→ **WHAT TO PRODUCE**
Of all the lines in the entries below, give again exactly those starting at the line containing "Y to K at position 56 near" and ending at the line containing "Scientist: Does a", both ends included, and no others.

[Source data]
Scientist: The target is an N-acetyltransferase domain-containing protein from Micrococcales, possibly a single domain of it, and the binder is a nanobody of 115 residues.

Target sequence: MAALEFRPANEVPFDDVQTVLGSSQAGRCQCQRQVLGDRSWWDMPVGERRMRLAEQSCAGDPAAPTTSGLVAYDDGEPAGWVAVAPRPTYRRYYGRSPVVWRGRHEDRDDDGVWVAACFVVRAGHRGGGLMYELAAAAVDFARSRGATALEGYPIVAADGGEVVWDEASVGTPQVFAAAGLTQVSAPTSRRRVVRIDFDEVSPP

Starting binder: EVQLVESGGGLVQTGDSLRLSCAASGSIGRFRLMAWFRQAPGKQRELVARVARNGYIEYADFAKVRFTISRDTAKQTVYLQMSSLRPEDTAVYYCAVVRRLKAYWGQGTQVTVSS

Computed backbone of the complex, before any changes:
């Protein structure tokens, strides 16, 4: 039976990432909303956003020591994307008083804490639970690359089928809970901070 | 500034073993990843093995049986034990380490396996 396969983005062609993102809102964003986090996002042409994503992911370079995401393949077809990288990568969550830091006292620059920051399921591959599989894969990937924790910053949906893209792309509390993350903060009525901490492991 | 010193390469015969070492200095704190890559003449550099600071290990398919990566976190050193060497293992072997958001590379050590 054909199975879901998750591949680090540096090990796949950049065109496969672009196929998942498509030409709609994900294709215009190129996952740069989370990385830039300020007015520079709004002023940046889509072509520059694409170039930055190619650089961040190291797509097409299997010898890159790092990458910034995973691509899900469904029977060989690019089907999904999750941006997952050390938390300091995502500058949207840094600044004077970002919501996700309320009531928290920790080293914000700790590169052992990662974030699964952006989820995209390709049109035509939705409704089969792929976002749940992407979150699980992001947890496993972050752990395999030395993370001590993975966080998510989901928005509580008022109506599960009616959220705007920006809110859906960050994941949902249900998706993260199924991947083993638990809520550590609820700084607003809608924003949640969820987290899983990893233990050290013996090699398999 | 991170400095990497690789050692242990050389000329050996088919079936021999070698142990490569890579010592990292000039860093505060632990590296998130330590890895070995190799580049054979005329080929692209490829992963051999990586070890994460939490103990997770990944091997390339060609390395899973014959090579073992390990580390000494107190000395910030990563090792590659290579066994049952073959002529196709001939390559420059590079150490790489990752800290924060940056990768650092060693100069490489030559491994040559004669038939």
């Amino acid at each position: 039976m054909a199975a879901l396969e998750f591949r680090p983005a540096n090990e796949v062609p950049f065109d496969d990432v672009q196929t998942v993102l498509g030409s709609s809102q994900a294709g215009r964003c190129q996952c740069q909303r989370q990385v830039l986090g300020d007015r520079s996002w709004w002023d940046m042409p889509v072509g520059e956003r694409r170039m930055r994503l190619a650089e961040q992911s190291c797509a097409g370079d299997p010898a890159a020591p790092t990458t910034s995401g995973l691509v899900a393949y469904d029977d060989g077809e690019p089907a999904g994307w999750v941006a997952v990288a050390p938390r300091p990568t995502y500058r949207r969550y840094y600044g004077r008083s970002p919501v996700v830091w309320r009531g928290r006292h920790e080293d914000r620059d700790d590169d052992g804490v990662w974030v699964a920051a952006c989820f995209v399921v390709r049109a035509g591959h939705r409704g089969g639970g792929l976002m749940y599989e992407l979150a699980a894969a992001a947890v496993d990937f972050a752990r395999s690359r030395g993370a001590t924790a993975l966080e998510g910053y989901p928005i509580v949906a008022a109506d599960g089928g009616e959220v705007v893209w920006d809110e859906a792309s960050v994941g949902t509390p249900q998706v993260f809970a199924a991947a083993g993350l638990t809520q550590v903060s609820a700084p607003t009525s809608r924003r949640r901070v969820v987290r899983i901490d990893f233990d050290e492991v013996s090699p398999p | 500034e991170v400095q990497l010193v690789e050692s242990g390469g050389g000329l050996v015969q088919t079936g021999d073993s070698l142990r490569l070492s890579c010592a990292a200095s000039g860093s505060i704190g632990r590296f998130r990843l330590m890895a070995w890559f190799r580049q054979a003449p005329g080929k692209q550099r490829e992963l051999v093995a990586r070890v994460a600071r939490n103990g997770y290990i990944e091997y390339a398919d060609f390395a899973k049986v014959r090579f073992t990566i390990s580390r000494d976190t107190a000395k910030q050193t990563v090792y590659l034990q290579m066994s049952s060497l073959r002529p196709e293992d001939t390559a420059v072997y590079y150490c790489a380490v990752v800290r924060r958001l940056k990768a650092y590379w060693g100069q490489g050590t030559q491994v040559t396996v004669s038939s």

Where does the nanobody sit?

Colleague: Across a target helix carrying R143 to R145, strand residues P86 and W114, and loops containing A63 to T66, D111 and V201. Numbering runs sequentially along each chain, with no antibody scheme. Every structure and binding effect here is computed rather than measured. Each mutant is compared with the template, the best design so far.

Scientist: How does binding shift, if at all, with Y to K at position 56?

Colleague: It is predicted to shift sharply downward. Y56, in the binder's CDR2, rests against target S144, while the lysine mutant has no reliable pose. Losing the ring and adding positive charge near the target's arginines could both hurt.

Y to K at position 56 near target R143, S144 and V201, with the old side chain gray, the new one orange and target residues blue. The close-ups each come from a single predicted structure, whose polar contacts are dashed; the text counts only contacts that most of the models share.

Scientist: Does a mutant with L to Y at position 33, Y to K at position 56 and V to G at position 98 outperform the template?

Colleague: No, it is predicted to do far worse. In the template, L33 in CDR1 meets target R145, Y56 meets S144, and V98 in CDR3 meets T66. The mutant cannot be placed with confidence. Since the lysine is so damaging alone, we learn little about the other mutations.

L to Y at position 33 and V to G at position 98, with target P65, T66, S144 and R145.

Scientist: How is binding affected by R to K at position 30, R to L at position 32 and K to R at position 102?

→ **ANSWER SECTION**
Y to K at position 56 near target R143, S144 and V201, with the old side chain gray, the new one orange and target residues blue. The close-ups each come from a single predicted structure, whose polar contacts are dashed; the text counts only contacts that most of the models share.

Scientist: Does a mutant with L to Y at position 33, Y to K at position 56 and V to G at position 98 outperform the template?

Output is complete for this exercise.